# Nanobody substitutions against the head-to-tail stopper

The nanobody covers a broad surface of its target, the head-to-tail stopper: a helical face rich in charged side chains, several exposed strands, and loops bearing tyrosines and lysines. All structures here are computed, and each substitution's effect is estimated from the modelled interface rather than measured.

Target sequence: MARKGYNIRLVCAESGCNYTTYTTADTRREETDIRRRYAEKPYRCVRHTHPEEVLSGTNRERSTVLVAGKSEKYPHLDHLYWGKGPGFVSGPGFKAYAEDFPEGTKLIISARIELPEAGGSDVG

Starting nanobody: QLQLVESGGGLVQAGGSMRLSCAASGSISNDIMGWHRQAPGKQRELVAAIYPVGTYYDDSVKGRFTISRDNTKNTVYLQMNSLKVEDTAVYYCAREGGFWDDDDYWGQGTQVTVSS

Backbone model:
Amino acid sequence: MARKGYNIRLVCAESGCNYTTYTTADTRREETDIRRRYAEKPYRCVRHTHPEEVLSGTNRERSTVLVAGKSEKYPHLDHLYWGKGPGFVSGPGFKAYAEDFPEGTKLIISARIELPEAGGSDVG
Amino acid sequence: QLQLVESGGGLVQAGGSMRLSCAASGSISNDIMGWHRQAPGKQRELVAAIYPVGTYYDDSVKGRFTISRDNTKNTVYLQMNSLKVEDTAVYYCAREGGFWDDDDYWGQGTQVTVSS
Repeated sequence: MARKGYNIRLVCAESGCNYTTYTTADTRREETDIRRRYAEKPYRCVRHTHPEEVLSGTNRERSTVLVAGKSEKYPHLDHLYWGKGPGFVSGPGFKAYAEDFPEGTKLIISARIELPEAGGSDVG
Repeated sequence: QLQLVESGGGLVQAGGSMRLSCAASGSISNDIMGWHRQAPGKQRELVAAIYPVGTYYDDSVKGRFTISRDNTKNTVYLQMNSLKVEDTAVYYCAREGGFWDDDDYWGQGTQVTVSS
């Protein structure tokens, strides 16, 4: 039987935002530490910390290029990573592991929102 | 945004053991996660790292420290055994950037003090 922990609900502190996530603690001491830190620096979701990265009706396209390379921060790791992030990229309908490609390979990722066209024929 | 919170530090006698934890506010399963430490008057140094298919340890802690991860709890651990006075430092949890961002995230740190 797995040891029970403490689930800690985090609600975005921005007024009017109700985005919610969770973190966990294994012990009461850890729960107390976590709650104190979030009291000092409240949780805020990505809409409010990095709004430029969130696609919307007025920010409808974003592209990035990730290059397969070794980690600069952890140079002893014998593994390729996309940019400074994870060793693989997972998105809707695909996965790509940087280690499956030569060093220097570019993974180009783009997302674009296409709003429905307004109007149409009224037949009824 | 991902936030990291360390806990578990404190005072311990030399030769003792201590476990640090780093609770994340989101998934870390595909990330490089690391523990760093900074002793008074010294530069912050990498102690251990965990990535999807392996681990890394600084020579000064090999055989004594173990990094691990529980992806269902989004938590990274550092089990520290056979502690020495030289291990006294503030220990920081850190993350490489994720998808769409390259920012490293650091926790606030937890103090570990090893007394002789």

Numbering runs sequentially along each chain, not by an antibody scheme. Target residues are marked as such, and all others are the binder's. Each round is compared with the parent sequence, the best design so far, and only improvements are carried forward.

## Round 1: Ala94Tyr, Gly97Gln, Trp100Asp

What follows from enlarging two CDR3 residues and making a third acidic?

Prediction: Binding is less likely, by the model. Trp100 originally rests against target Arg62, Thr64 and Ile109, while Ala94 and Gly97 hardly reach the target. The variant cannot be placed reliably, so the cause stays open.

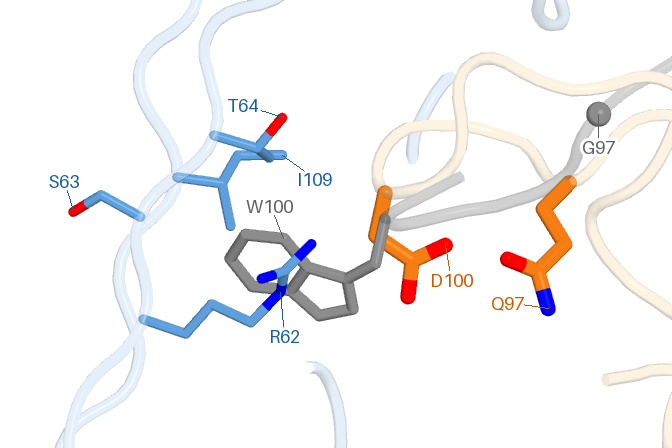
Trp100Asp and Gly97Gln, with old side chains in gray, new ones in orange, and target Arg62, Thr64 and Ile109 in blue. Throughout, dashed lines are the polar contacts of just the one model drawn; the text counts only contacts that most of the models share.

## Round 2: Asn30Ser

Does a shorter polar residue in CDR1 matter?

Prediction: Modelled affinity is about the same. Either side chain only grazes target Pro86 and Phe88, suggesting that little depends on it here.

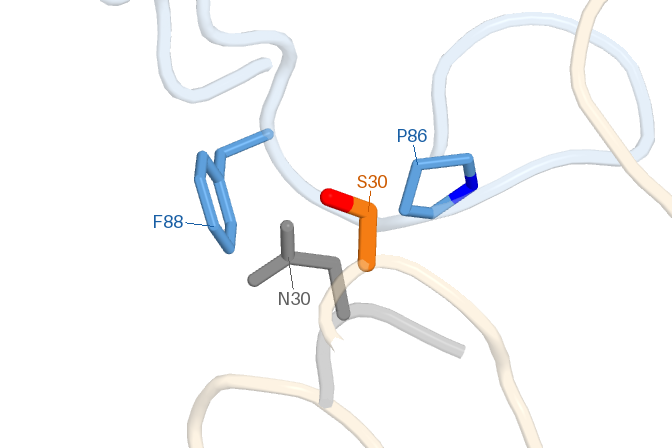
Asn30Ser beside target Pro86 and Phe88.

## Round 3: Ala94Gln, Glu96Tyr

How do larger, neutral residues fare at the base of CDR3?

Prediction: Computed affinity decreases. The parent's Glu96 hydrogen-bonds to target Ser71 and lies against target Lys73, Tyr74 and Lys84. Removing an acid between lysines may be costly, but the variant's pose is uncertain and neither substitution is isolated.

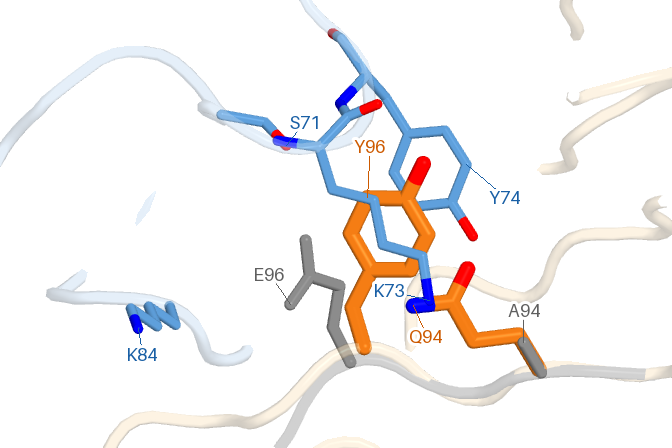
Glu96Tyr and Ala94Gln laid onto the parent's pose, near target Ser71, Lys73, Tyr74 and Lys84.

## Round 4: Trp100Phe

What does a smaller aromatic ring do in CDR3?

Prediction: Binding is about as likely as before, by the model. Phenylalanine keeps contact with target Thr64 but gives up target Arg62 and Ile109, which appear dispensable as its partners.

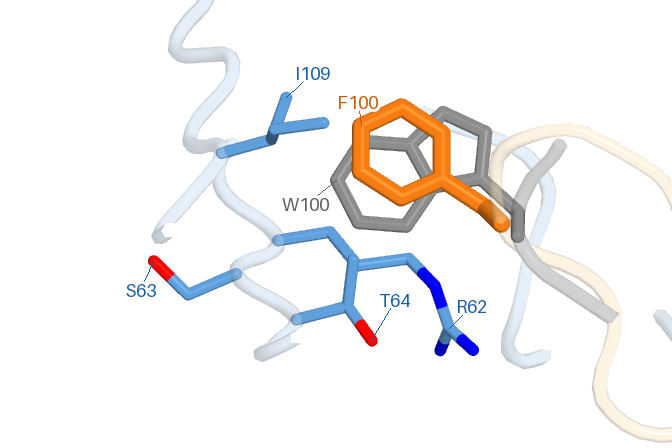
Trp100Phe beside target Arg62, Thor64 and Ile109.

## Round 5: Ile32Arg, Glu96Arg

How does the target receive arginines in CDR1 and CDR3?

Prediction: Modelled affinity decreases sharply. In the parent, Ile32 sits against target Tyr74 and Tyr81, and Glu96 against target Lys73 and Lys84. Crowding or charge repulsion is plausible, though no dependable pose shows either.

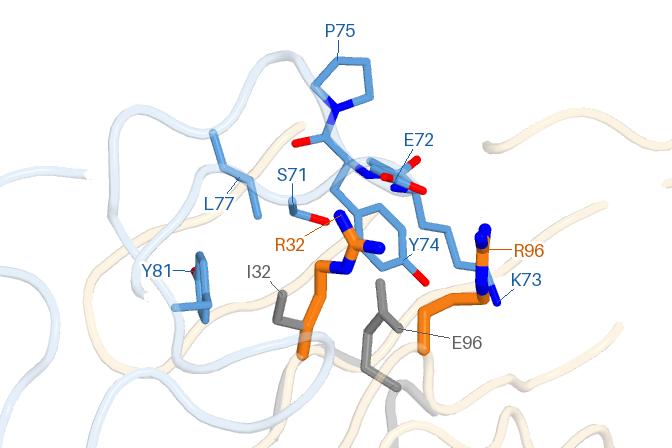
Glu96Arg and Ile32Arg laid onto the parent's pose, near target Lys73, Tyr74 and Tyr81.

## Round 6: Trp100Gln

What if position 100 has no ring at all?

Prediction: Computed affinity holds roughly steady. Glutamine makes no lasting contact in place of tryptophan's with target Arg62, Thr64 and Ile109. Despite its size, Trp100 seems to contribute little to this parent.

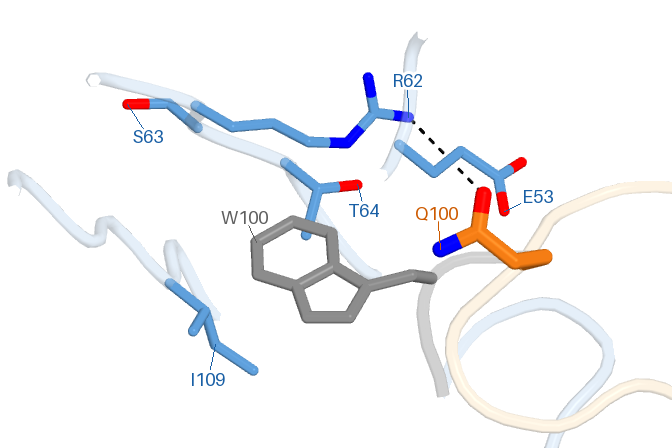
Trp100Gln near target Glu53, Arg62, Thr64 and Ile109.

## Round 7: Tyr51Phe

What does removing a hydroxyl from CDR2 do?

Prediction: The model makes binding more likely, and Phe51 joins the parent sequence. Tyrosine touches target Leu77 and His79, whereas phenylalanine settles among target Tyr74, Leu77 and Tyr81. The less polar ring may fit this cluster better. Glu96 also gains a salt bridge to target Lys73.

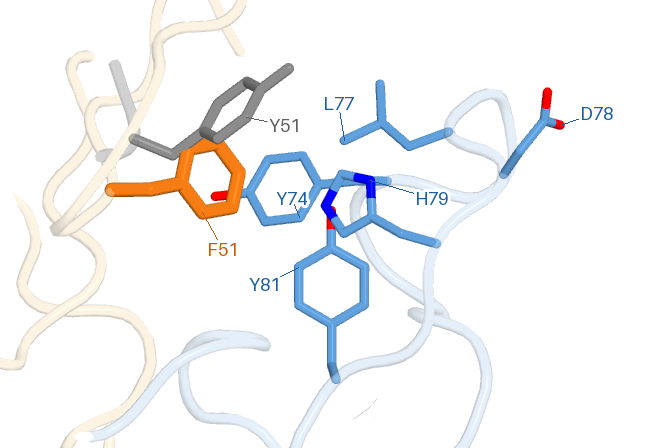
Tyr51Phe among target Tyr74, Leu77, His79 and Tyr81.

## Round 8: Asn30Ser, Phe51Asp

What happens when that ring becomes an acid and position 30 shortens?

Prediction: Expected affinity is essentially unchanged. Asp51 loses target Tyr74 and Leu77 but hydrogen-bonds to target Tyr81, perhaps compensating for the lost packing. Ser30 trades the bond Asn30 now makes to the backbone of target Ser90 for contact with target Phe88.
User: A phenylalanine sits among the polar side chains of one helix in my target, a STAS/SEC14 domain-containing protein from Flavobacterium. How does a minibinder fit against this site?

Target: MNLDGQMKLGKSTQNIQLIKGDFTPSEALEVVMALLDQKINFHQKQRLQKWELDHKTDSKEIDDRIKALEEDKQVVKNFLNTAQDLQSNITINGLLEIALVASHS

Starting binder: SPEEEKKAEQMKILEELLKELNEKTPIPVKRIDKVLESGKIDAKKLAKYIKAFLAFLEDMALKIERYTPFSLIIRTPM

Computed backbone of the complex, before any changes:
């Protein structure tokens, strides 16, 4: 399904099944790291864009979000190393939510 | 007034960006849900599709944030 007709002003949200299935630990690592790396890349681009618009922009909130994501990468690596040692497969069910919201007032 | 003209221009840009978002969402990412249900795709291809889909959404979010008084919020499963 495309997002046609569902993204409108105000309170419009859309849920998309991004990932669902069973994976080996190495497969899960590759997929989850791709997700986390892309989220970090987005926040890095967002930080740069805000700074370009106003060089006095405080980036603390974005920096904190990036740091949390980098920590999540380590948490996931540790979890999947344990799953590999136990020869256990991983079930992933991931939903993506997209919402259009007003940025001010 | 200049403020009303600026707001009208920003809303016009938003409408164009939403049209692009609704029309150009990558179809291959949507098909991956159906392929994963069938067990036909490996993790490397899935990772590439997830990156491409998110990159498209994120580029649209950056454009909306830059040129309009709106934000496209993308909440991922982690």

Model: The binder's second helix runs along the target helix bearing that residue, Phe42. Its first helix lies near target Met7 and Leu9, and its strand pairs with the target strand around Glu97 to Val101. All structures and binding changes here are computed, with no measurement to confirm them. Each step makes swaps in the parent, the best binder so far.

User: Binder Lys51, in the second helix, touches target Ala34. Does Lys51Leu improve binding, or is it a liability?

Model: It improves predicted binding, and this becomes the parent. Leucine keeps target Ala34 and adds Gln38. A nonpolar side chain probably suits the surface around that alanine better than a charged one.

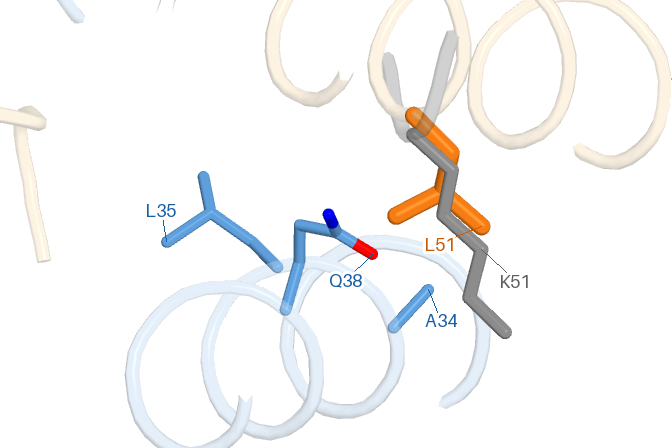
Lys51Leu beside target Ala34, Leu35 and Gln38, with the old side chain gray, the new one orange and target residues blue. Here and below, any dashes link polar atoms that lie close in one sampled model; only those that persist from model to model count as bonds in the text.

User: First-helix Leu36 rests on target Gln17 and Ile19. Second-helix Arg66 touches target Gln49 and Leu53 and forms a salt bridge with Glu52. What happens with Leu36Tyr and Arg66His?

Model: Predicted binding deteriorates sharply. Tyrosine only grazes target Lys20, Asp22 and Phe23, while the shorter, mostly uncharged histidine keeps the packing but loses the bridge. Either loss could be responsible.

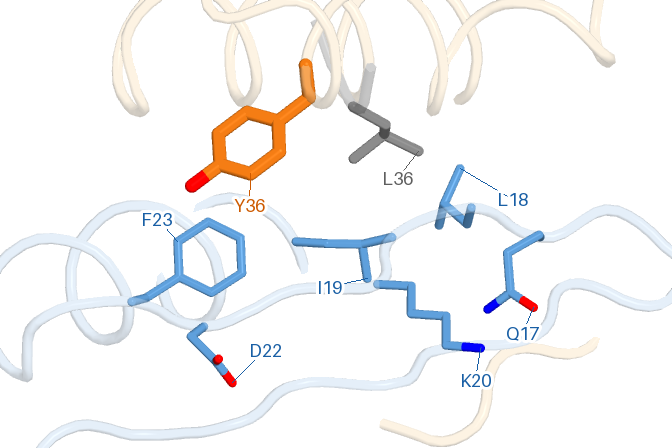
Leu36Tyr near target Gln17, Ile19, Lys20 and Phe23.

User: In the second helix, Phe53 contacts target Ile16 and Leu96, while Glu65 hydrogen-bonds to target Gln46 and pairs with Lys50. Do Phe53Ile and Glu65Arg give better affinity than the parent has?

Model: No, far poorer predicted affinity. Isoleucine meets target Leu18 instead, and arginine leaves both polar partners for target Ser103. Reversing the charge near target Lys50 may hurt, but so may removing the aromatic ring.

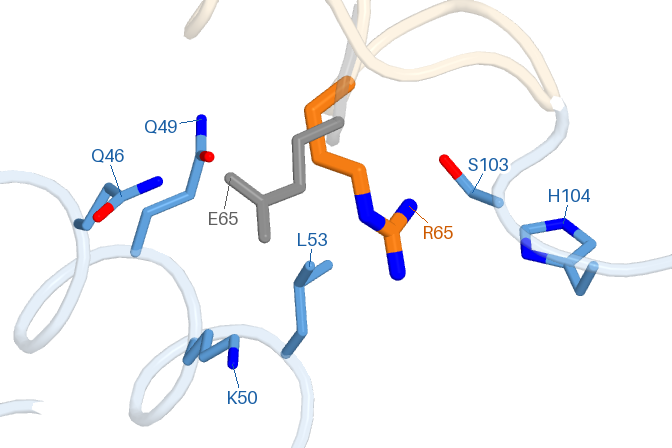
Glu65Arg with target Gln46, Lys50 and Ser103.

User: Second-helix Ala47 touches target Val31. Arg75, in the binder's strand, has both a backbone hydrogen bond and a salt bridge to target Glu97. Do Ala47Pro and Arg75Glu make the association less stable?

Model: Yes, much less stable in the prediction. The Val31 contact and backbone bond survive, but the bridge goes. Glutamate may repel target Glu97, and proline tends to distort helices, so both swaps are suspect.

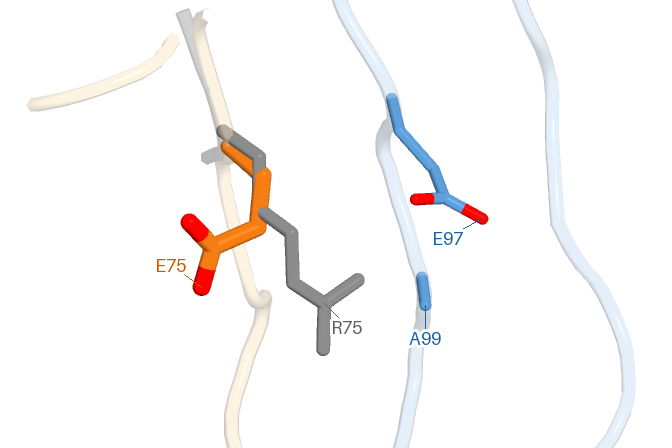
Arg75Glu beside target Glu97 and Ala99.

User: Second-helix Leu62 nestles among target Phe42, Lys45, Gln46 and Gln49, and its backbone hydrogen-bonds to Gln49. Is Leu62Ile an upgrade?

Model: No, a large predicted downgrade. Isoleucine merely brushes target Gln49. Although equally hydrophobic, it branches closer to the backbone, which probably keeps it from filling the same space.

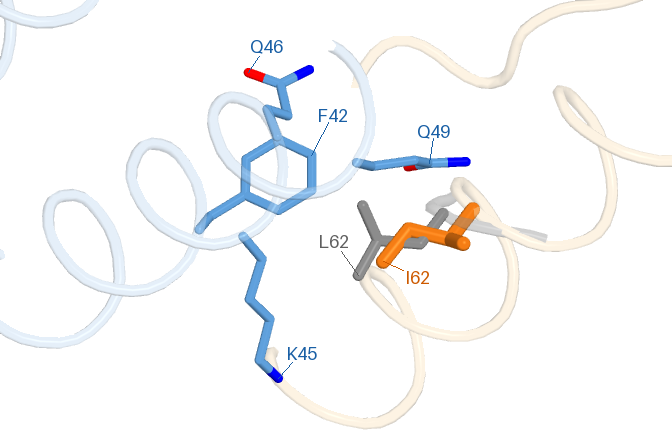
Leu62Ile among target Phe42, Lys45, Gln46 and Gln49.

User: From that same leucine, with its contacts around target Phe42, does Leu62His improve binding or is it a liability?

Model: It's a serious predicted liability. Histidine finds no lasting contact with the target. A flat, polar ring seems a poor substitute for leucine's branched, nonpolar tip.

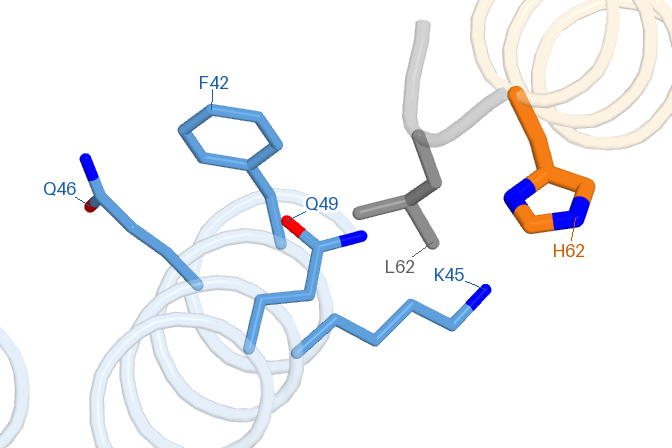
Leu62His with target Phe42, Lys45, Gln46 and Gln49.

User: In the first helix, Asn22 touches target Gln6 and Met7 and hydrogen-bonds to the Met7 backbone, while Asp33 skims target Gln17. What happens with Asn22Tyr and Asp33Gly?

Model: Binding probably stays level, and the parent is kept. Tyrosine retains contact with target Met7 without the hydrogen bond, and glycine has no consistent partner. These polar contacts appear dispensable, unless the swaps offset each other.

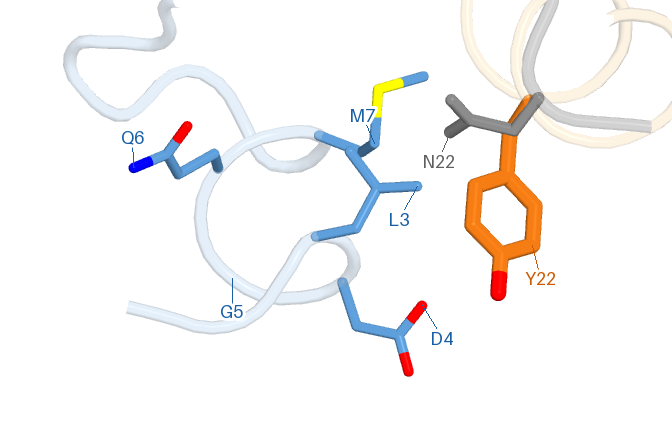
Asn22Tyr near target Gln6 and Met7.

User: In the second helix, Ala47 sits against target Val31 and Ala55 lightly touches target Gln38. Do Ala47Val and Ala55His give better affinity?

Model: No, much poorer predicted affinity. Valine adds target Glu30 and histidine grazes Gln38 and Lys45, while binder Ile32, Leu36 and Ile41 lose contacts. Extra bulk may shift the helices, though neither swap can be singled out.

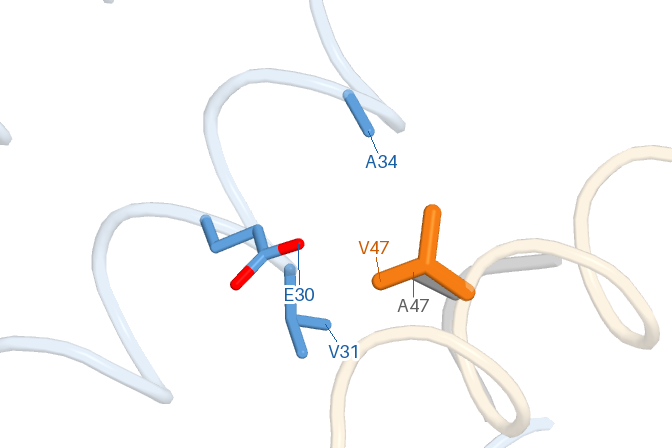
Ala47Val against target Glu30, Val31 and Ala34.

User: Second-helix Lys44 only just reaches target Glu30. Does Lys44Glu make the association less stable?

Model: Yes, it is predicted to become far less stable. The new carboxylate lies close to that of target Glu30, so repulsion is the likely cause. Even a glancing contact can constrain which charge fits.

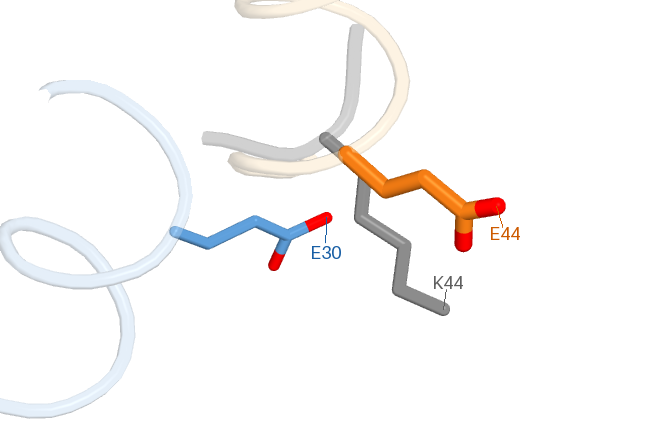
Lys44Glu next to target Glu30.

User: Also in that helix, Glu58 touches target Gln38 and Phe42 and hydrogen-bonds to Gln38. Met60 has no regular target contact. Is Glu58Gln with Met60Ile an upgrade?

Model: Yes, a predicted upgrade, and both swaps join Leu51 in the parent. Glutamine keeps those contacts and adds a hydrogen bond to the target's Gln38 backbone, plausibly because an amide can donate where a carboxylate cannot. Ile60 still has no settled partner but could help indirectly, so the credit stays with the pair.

→ **Exercise prompt**
Gather each line of the listing that holds the string "becomes".

→ **Result**
What happens when that ring becomes an acid and position 30 shortens?
Model: It improves predicted binding, and this becomes the parent. Leucine keeps target Ala34 and adds Gln38. A nonpolar side chain probably suits the surface around that alanine better than a charged one.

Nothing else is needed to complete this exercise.